During the weeks the girls stayed at his apartment, Tessier made a habit of kissing them goodnight. One evening, he gave Weinman's friend "a boyfriend kiss."
"And she said, 'Does he do that to you?' I said, 'Gross, no.'"
Weinman assumed if any funny stuff happened, he'd focus on the other girl, who was more developed, more mature. But then one night, Weinman says, he came for her.
She was asleep on the sofa bed. He whispered in her ear, waking her. Before she could figure out what was going on, she said, he was performing oral sex on her.
"I couldn't stop it. I think I just lay on the couch and froze. I couldn't scream. I was so scared. I was ashamed."
She told her girlfriend, and a counselor pulled Weinman out of class the next day. Police questioned her, but they didn't seem to believe her.
"They were really, really mean to me," she recalled. "They scared me so bad. I didn't know how to tell them what had happened. So they started yelling at me. This one particular guy started yelling at me and telling me I was nothing but a tramp, telling me he was going to make it look like I wanted it, that I begged for it. That they were going to make my life hell, that they were going to drag me through the mud."

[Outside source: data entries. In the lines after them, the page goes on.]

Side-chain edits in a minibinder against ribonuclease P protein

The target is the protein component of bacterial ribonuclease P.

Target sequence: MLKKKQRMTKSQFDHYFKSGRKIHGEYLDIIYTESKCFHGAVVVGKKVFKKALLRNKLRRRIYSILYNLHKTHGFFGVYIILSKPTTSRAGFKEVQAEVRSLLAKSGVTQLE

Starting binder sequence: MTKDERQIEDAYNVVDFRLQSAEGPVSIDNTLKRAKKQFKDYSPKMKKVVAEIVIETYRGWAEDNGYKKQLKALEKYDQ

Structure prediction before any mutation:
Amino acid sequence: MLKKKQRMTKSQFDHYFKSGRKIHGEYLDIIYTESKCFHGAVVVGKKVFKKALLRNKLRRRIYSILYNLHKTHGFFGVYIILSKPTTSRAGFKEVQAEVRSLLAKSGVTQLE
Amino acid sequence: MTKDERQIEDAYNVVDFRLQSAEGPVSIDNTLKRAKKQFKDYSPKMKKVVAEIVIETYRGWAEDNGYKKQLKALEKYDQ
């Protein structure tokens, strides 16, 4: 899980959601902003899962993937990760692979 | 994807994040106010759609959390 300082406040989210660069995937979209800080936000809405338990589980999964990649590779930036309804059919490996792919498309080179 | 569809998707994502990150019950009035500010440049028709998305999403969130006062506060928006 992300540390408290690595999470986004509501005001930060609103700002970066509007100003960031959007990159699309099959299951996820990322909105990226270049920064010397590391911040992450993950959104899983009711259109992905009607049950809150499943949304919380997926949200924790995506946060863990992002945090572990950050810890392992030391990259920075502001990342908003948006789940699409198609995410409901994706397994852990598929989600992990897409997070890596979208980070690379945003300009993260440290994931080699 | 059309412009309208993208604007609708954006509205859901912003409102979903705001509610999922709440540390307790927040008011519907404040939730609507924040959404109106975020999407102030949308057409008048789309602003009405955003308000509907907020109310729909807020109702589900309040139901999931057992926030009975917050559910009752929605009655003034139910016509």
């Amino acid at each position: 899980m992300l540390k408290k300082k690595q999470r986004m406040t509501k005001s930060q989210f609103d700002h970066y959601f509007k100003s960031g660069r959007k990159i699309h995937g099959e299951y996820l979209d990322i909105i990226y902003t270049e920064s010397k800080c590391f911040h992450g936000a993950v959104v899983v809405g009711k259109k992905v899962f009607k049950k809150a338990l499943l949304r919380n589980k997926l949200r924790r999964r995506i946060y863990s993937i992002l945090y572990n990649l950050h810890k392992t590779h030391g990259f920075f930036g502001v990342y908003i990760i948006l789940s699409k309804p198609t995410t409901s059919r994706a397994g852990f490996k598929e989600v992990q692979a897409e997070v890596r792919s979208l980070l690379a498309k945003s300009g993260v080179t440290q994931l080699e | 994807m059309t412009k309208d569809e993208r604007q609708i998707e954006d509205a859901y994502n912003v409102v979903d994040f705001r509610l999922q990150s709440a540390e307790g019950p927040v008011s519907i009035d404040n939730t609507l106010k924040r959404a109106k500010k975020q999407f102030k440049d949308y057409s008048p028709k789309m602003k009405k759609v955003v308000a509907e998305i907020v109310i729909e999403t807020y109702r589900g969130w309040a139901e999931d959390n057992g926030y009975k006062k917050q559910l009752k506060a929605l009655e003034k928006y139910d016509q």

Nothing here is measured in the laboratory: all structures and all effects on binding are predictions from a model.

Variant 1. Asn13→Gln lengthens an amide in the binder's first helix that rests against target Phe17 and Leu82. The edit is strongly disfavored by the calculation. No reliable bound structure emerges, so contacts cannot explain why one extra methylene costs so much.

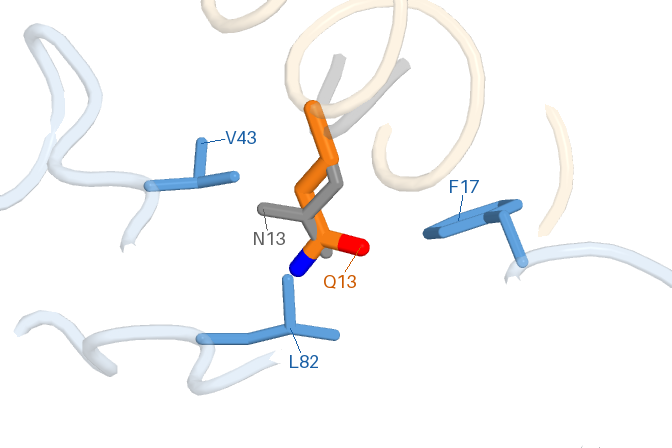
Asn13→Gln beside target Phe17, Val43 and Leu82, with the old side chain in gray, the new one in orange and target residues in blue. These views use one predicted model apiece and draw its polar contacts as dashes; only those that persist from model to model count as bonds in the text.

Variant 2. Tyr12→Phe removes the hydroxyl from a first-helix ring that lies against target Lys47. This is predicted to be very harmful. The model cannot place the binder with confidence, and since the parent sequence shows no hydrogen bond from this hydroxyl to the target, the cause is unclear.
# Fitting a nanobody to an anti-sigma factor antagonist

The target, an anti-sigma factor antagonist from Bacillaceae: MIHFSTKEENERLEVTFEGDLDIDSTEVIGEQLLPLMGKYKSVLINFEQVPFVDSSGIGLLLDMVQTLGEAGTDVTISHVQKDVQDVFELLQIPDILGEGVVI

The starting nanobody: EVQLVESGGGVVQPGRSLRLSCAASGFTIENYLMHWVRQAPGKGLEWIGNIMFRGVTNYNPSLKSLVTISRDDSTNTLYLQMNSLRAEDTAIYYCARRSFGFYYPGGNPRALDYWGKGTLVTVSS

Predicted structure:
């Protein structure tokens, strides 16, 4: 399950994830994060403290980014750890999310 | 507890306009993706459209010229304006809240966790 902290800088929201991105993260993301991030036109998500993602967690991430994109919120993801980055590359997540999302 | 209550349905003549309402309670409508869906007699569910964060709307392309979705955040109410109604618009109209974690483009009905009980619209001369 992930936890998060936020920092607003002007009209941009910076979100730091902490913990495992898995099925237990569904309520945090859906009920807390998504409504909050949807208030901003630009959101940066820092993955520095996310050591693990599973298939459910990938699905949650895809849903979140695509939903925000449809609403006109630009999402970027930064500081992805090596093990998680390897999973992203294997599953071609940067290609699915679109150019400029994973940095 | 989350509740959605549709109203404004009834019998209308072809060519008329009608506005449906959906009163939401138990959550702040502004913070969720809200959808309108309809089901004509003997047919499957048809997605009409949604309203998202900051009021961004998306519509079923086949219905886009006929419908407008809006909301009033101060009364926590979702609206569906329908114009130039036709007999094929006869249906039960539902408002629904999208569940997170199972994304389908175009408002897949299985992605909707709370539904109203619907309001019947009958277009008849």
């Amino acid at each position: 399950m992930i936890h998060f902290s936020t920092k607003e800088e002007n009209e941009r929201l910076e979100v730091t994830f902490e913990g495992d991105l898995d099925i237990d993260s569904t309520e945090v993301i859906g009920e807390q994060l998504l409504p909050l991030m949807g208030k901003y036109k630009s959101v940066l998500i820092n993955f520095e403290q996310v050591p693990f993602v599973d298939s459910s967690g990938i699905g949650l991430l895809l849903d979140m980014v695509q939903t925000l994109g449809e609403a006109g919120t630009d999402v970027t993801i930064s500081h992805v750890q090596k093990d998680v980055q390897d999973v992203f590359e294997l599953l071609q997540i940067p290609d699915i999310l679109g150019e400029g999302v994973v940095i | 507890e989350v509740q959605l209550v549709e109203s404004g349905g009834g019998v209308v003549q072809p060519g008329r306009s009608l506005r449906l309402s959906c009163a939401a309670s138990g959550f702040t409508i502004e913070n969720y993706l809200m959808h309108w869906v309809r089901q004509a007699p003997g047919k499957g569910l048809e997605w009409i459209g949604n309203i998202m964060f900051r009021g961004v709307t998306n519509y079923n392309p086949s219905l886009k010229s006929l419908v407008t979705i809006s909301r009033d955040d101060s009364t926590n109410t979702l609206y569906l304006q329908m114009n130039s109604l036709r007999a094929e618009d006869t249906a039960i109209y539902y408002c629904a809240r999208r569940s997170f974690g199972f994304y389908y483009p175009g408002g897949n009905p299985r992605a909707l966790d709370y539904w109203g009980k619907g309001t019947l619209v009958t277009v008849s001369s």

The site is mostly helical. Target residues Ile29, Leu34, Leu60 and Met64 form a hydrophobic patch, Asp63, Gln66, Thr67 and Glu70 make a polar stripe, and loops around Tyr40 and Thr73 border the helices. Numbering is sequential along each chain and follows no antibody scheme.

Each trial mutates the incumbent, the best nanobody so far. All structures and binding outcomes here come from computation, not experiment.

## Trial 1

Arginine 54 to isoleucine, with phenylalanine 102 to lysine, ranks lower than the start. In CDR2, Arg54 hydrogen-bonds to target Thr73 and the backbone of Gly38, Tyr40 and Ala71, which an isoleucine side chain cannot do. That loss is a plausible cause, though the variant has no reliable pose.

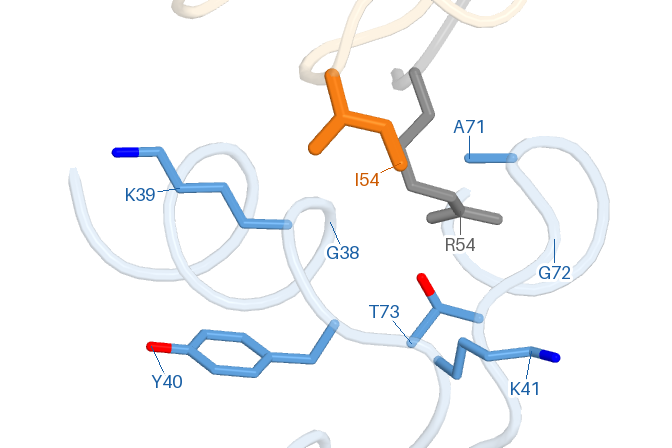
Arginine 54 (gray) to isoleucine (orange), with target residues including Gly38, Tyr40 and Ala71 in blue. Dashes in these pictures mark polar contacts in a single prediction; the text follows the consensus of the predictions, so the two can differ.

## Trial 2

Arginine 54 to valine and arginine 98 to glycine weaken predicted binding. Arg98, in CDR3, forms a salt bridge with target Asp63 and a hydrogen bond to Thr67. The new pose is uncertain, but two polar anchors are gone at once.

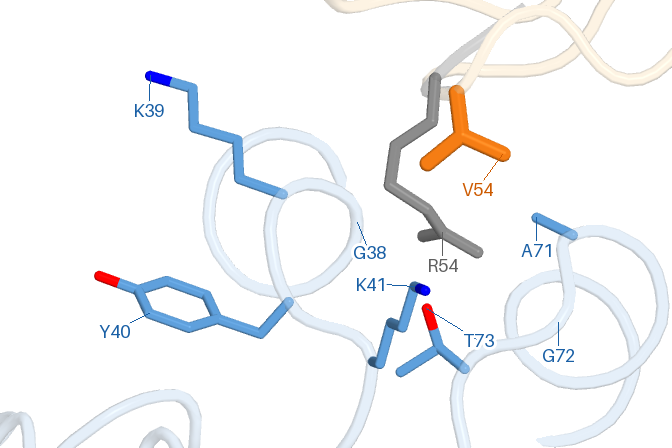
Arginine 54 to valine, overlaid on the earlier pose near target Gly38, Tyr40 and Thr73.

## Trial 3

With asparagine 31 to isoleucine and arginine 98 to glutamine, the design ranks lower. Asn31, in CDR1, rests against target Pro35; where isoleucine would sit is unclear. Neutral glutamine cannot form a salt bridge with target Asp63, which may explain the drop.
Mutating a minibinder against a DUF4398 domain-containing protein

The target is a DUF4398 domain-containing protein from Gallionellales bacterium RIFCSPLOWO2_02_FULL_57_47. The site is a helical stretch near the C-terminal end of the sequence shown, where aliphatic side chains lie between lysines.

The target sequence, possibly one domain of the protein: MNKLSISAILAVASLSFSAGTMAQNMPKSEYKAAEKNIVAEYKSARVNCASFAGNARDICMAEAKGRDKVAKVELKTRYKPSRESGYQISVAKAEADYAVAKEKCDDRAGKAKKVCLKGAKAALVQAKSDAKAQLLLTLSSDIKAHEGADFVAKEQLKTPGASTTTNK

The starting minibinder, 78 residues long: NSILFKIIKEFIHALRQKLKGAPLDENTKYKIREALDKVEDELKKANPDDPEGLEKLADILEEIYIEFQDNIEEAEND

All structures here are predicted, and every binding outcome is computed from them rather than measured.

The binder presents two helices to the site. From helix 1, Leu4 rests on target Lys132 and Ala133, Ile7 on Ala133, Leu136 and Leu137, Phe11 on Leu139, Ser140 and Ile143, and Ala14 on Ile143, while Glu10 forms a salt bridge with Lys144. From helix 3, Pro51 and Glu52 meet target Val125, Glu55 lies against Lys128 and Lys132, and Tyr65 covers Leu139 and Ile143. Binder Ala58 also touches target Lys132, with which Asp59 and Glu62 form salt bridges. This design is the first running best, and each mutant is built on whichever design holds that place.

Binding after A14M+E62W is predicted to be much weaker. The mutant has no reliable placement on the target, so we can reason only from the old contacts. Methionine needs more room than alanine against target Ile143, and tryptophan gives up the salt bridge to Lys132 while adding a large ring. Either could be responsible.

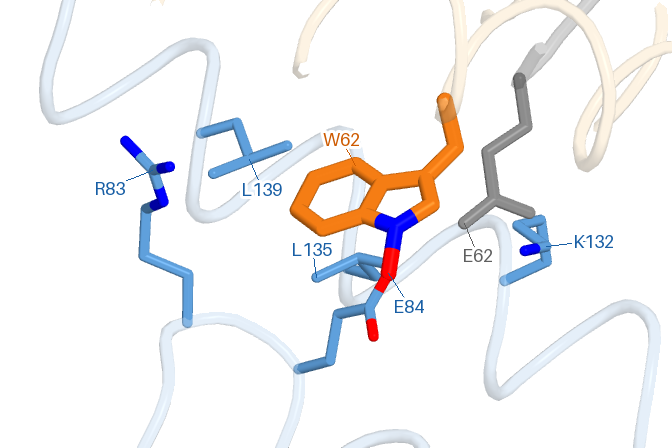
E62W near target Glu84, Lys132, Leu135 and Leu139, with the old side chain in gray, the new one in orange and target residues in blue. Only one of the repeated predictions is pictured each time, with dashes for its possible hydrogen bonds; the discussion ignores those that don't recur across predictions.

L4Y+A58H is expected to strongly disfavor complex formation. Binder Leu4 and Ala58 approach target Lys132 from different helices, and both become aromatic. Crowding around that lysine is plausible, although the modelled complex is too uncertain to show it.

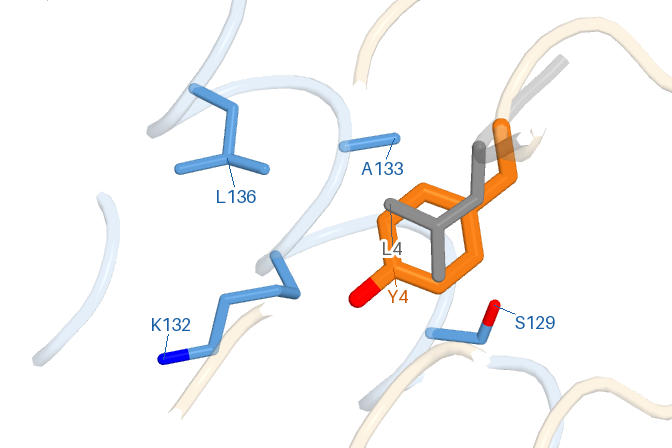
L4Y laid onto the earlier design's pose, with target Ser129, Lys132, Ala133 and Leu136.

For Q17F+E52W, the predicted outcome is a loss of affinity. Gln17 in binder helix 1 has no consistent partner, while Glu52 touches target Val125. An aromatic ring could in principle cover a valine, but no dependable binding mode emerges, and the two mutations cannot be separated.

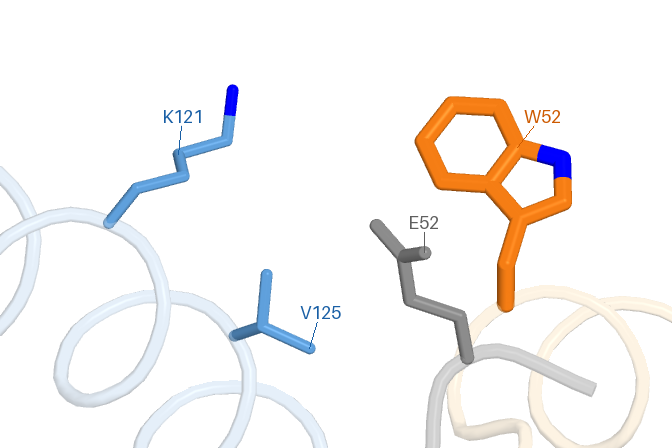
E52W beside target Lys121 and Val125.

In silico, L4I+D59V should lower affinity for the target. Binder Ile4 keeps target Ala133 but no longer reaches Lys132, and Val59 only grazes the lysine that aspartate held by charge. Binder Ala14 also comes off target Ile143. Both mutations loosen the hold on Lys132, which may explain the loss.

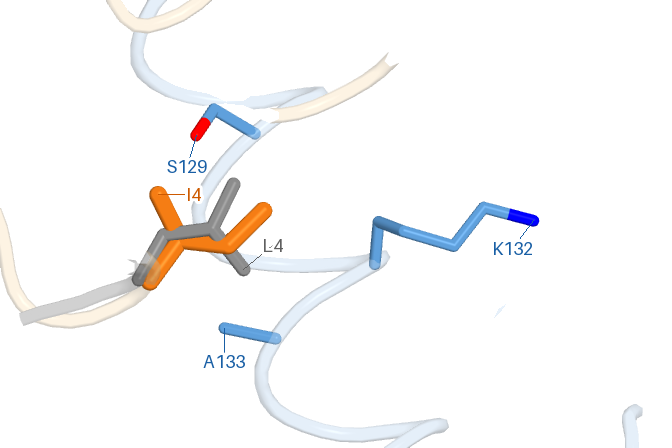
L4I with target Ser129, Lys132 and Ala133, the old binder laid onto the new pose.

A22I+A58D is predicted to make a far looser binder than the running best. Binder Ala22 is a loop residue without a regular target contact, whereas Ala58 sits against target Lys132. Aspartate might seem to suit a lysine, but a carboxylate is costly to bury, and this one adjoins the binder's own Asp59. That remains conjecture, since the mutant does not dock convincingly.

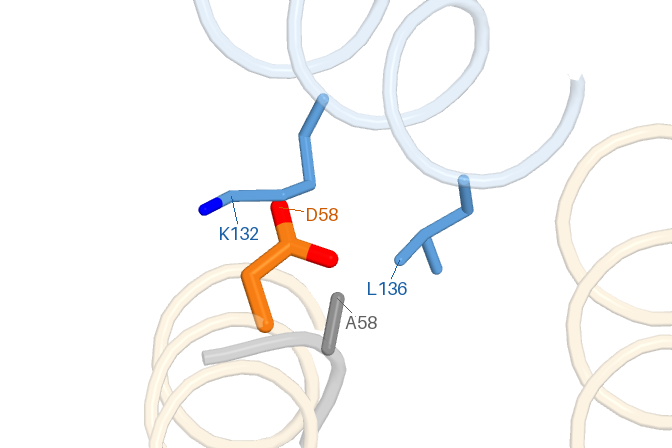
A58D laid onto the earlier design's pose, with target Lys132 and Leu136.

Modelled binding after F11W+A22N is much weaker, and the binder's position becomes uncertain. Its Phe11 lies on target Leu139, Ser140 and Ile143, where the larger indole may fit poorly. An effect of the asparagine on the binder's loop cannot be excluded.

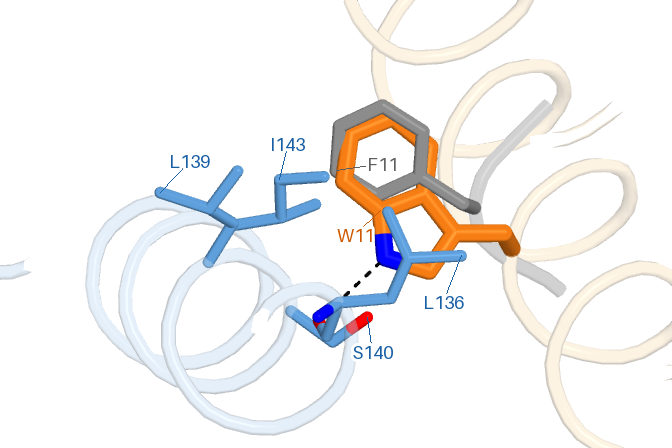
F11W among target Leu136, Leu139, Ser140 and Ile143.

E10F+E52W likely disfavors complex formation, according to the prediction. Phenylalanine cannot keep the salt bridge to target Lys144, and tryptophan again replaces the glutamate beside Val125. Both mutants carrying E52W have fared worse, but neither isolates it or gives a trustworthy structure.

There was no medical exam, no counseling, not even a female police officer to question her, she said. "I was turning in a police officer for violating me in the most vulgar way. They made me feel like dirt. They made me feel like I didn't deserve to be happy."
The investigators, all men, worked for a larger department from a neighboring town, Weinman said. But they made no secret that they were not happy she was accusing a cop.
John Tessier was charged with statutory rape but pleaded guilty to a lesser charge: communication with a minor for immoral purposes. He denied then and denies now that he sexually assaulted Weinman, and says he took the deal because he couldn't afford a lawyer. He was placed on probation for a year and quietly resigned from the Milton Police Department on March 10, 1982.
Weinman said she blocked the experience from her mind for more than 30 years -- until an agent with the Illinois State Police walked into the bar where she works and asked about John Tessier.
'He let me go'
Tessier was a struggling photographer in the early 1980s when one of his models introduced him to Denise Trexler. She was getting out of an abusive relationship and needed a protector. Tessier liked that she was well-educated and held a steady job as an engineer designing electrical systems for Peterbilt trucks.
She owned a nice house, and she had class.
Tessier quickly installed himself as a bodyguard of sorts. He moved into her house in Tacoma and within three months they were married.
It's a time in her life she'd rather forget; it's a time he won't talk about, except to say he won't badmouth Trexler. She spoke briefly over the phone with CNN. She is retired now and happily married to someone else.
She recalled how Tessier became controlling and emotionally abusive soon after they exchanged vows. Her knight in shining armor was manipulative and "on the emotional level of a 4-year-old."
"You know the type," she said. "They reinvent themselves to make themselves look good or convince you who they are. They find someone with some money and their status looks good. And they move on in. They're self-centered, egotistical asses."
As he had with Michelle Weinman, Tessier taught Trexler how to dress and apply makeup the way he liked. He told her he kept her around so he would seem "respectable."
To maintain control, he constantly ran her down.
"You're never good enough, pretty enough," she said. "You always have to look your best. Your makeup has to be perfect. You're controlled, you can't get out. If you want to get out, you're going to die."
She learned not to believe a word he said.
He did not talk about his family much, but she did meet his parents when they visited Seattle. She found them to be "wonderful." She had the impression that her husband was slightly afraid of his mother. She seemed to be the one woman he respected: "You didn't mess with her. She said something, he did it."